=== Section Start ===
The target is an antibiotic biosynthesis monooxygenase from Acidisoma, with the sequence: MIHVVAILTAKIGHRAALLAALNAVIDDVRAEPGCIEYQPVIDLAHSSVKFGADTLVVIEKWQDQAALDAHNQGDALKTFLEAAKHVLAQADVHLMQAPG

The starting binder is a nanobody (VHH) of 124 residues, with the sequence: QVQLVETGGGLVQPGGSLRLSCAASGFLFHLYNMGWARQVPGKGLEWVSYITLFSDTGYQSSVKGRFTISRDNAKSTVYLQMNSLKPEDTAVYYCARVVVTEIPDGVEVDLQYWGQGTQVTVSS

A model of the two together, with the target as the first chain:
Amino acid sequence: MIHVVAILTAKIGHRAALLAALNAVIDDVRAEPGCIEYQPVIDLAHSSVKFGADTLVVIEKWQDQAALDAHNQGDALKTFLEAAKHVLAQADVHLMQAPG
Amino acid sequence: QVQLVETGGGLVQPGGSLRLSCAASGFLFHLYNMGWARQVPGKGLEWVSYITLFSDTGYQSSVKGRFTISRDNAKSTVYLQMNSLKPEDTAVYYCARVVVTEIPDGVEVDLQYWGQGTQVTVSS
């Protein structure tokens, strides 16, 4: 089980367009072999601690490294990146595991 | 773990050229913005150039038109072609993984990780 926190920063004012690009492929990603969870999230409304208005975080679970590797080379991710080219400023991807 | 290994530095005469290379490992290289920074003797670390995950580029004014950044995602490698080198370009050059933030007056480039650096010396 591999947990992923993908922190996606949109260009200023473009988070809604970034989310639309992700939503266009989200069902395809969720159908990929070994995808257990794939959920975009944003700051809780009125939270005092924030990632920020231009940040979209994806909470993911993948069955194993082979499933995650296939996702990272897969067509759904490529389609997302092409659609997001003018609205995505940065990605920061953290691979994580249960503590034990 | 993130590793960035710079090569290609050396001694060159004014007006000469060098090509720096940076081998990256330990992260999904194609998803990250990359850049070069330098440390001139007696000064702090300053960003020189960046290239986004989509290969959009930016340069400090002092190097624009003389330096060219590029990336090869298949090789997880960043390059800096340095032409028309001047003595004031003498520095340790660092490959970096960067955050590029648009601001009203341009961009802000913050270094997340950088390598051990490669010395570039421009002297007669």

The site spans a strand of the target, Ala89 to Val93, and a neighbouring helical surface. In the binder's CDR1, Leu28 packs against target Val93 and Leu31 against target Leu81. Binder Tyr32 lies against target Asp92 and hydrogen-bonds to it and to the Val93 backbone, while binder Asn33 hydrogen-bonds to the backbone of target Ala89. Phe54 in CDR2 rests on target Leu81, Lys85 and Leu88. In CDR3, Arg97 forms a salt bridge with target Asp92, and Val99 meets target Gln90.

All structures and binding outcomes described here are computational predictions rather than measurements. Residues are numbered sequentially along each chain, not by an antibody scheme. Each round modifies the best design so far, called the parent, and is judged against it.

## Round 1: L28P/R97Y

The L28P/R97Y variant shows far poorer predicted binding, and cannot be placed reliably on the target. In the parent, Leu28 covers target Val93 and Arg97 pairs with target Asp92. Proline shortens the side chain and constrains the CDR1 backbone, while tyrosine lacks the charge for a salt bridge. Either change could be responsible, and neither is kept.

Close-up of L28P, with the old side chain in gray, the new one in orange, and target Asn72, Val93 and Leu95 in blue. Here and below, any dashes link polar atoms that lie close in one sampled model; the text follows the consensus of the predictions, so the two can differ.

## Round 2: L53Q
=== Section End ===
=== Section Start ===
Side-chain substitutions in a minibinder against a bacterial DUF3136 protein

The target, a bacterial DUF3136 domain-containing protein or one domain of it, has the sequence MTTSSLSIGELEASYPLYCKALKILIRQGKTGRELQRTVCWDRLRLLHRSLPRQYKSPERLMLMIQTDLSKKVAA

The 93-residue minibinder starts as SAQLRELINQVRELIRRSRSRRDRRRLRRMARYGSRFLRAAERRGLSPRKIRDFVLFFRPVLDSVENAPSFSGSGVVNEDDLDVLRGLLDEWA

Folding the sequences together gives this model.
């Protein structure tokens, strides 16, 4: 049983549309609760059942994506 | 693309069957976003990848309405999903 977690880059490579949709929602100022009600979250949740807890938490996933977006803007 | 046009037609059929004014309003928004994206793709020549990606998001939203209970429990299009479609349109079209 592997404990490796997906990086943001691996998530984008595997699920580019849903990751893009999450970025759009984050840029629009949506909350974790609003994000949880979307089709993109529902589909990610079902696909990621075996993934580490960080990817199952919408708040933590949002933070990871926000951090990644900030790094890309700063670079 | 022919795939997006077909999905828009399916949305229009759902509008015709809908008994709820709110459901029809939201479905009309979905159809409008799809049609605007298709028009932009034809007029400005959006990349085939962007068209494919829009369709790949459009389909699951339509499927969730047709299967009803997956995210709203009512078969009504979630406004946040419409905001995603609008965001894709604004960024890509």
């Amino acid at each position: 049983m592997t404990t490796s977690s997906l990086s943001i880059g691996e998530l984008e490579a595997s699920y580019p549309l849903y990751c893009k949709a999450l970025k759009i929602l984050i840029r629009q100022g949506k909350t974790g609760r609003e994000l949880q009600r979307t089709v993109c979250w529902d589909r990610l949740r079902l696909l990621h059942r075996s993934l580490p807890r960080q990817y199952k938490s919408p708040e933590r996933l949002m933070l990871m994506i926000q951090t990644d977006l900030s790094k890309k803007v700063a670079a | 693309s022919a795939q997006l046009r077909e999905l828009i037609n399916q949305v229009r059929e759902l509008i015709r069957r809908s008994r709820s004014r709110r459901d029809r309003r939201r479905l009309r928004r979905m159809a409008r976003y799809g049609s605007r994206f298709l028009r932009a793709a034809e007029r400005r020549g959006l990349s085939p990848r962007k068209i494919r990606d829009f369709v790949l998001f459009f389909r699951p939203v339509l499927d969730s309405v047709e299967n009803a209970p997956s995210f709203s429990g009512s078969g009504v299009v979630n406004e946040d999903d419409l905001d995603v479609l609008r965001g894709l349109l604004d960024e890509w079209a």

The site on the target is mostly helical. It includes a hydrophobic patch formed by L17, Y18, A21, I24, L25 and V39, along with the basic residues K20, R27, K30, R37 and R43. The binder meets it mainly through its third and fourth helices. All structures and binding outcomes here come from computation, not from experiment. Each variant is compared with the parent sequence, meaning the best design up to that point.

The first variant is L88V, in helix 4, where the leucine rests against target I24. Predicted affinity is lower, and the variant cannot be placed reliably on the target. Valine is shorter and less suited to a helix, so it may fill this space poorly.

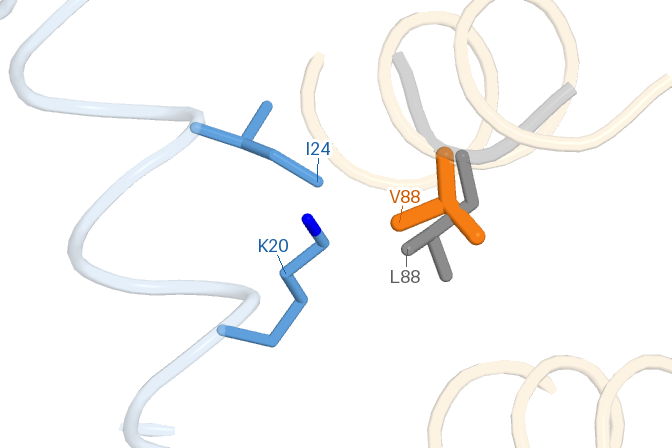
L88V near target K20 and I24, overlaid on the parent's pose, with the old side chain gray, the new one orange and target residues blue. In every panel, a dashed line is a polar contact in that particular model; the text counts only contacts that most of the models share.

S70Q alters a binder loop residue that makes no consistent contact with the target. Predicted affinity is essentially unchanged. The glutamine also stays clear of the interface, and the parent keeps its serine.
=== Section End ===
A complete answer lists every line of the listing above that holds the word "affinity".

ANSWER FOR THIS EXERCISE:
The first variant is L88V, in helix 4, where the leucine rests against target I24. Predicted affinity is lower, and the variant cannot be placed reliably on the target. Valine is shorter and less suited to a helix, so it may fill this space poorly.
S70Q alters a binder loop residue that makes no consistent contact with the target. Predicted affinity is essentially unchanged. The glutamine also stays clear of the interface, and the parent keeps its serine.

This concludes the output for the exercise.